Task to carry out: From the line containing "Phe54 to His, overlaid" through the last line, print the records exactly and nothing else.

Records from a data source
◆ ◆ ◆

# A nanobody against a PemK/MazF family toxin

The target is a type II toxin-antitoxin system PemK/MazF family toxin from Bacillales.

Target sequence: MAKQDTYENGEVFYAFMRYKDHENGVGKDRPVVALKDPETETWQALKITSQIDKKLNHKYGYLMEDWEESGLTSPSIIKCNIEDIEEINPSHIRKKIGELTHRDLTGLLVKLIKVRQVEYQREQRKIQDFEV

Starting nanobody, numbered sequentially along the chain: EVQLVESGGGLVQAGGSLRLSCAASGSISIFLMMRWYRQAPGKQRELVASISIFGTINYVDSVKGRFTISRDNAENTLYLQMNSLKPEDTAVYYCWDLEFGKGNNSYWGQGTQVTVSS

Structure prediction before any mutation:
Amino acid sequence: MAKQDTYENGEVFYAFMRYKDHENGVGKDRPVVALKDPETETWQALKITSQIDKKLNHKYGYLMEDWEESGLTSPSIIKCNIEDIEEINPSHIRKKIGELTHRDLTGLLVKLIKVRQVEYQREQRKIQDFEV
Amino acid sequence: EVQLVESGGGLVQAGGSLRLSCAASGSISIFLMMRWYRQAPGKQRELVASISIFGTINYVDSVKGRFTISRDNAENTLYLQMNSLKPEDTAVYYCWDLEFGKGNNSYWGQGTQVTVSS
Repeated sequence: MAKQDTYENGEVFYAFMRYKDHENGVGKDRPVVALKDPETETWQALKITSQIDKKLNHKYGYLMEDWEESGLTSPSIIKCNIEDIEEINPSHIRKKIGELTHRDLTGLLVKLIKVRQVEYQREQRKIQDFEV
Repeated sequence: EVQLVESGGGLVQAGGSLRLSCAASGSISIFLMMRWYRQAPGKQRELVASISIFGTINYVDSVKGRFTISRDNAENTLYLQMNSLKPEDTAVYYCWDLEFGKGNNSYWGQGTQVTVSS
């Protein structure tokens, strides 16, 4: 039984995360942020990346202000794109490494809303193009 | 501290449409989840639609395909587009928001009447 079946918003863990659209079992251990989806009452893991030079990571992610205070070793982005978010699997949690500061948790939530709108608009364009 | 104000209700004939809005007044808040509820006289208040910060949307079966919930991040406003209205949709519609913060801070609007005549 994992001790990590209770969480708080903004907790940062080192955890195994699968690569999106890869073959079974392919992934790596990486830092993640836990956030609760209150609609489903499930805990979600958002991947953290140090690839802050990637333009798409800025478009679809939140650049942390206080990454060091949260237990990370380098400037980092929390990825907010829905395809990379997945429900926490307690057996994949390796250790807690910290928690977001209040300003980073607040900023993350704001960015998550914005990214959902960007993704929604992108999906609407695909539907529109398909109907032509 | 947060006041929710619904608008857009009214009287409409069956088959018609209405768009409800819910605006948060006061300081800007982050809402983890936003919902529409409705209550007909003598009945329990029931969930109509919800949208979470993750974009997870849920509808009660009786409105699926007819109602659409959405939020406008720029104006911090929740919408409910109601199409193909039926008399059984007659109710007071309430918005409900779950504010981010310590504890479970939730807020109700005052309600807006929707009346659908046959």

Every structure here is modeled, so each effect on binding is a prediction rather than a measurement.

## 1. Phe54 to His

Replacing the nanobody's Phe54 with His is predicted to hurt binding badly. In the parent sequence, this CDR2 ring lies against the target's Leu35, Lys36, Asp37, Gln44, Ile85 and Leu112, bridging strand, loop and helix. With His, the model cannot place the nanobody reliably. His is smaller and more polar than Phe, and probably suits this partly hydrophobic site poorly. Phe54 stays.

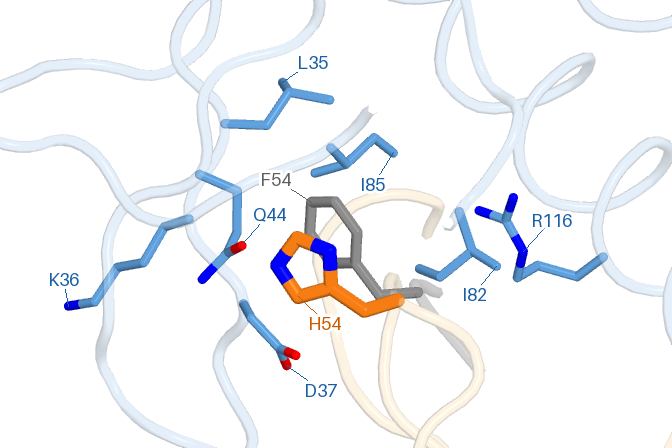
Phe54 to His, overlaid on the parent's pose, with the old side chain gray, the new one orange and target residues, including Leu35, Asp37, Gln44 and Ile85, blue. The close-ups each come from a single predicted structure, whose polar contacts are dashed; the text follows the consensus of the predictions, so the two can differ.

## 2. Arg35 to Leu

◆ ◆ ◆

Solution to the problem:
Phe54 to His, overlaid on the parent's pose, with the old side chain gray, the new one orange and target residues, including Leu35, Asp37, Gln44 and Ile85, blue. The close-ups each come from a single predicted structure, whose polar contacts are dashed; the text follows the consensus of the predictions, so the two can differ.

## 2. Arg35 to Leu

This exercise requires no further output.